彼女は、第一志望は女子学院でその他10数校受けたがことごとく落ちた。
どこにも受からなかった。
もちろん大騒ぎになった。
泣いて騒いだってどこかに受かるわけではない。実力の問題だ。
けれど、泣いて騒いで暴れる。
そして、家庭教師に絶対良くなる学校ですよと勧められた新規開校の学校の二次募集の試験を受け、ようやく合格した。

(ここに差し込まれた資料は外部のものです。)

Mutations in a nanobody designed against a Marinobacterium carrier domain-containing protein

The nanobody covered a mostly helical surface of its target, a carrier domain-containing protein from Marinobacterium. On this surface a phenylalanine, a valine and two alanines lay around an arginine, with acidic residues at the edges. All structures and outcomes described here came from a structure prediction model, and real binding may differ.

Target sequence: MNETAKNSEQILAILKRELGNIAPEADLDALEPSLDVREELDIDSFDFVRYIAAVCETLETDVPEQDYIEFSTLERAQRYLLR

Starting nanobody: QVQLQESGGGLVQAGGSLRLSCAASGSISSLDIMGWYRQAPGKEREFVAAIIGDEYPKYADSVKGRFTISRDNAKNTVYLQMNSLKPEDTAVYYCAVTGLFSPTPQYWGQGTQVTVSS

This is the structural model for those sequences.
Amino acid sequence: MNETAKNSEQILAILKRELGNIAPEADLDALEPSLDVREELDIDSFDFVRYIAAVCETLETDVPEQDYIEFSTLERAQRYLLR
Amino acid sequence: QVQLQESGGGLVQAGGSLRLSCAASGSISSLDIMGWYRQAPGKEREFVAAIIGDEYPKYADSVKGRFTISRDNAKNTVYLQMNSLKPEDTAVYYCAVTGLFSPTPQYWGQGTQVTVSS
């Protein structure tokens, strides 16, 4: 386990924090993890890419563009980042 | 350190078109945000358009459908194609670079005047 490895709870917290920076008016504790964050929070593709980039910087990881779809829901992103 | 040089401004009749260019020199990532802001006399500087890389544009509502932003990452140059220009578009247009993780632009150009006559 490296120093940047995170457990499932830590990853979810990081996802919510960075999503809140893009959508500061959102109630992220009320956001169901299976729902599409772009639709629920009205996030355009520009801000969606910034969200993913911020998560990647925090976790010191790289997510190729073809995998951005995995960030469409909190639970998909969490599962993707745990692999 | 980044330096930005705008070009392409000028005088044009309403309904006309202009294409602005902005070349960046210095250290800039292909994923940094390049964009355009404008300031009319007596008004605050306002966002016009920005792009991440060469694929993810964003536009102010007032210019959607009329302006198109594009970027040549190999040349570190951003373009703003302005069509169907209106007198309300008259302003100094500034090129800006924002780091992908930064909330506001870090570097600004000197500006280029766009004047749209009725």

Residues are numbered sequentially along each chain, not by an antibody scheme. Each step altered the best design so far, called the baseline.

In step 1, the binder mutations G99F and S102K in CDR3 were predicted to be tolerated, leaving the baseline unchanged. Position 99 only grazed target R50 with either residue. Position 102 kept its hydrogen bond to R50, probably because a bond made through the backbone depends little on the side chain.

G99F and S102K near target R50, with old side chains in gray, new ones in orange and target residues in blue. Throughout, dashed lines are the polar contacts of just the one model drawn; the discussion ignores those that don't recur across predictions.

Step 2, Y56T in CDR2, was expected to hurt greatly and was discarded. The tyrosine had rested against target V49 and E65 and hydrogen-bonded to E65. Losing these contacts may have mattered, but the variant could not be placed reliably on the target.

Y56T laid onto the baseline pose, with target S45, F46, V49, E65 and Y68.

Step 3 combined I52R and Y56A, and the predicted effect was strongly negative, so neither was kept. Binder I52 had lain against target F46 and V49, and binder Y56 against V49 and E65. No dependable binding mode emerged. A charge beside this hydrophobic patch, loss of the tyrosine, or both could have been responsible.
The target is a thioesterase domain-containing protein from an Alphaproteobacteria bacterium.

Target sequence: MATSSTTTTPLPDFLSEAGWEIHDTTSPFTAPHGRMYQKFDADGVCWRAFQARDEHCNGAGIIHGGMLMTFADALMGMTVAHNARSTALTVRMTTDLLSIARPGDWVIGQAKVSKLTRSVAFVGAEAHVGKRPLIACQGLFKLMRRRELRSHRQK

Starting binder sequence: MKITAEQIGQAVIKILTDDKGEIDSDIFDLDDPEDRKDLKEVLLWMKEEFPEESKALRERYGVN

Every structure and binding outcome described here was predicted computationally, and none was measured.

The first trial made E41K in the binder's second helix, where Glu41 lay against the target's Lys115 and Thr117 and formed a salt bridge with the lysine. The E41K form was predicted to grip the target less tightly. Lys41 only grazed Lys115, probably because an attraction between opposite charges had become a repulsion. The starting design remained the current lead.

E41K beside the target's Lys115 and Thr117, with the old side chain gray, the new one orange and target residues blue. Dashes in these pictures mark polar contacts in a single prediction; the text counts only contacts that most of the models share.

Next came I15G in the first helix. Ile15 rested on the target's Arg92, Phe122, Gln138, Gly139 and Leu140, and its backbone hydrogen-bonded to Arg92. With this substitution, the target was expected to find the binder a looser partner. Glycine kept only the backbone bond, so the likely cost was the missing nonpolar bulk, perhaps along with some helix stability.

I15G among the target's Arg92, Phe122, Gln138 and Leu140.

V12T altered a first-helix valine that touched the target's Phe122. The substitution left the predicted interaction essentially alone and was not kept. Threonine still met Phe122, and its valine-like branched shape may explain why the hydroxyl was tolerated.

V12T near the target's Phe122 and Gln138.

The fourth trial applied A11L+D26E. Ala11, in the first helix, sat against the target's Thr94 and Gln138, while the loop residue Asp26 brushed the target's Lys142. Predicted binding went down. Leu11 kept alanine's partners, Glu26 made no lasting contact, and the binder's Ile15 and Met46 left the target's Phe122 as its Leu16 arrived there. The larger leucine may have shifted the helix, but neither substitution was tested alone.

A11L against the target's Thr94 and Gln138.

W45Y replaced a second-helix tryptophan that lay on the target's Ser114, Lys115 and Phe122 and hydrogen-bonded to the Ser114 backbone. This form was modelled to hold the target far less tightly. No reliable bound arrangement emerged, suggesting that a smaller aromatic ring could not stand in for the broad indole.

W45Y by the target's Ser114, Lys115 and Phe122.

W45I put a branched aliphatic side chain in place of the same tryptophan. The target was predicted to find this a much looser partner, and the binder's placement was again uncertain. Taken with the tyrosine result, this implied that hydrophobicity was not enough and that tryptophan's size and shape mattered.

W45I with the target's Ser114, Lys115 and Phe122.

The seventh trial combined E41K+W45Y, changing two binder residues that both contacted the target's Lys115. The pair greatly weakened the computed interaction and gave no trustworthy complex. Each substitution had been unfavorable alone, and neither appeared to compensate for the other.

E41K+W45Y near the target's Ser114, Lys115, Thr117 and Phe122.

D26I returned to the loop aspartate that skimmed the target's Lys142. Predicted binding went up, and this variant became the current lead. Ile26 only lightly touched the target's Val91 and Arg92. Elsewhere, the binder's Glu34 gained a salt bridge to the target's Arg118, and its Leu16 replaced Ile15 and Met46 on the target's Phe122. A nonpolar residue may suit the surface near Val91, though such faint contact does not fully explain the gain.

合格したんだからめでたいのに、家の中は相変わらず泣くわ暴れるわの大騒ぎ。
ある日、私は、祖母と伯母と叔父に呼び出される。
三人に囲まれ正座させられ、こう言われた。

「従妹が新しい学校に受かったことをどう思うか。」
「良かったと思いますけど。」
「お前は東邦で、従妹が××校で、お前は恥ずかしくないのか。」
「・・・? ××は別に恥ずかしい学校ではないと思いますけど。」
「違う!お前だけ良い学校に受かって、従妹は惨めな思いをしていることに対して恥ずかしくないのかと言ってるんだ」
「言っている意味がよく分からないんですけど・・・。」

「お前だけが良い学校に入って何様のつもりだって言ってんだよ!」

そして、3人から代わる代わる罵られた。
言葉が出なかった。
むちゃくちゃだ。そんなの。と思いながらも、黙って我慢してその場を凌いだ。

きっとこの「何様のつもりだ」を私は一生忘れないと思う。
つらい思い出というよりは、何だかバカバカしくて笑ってしまう思い出として。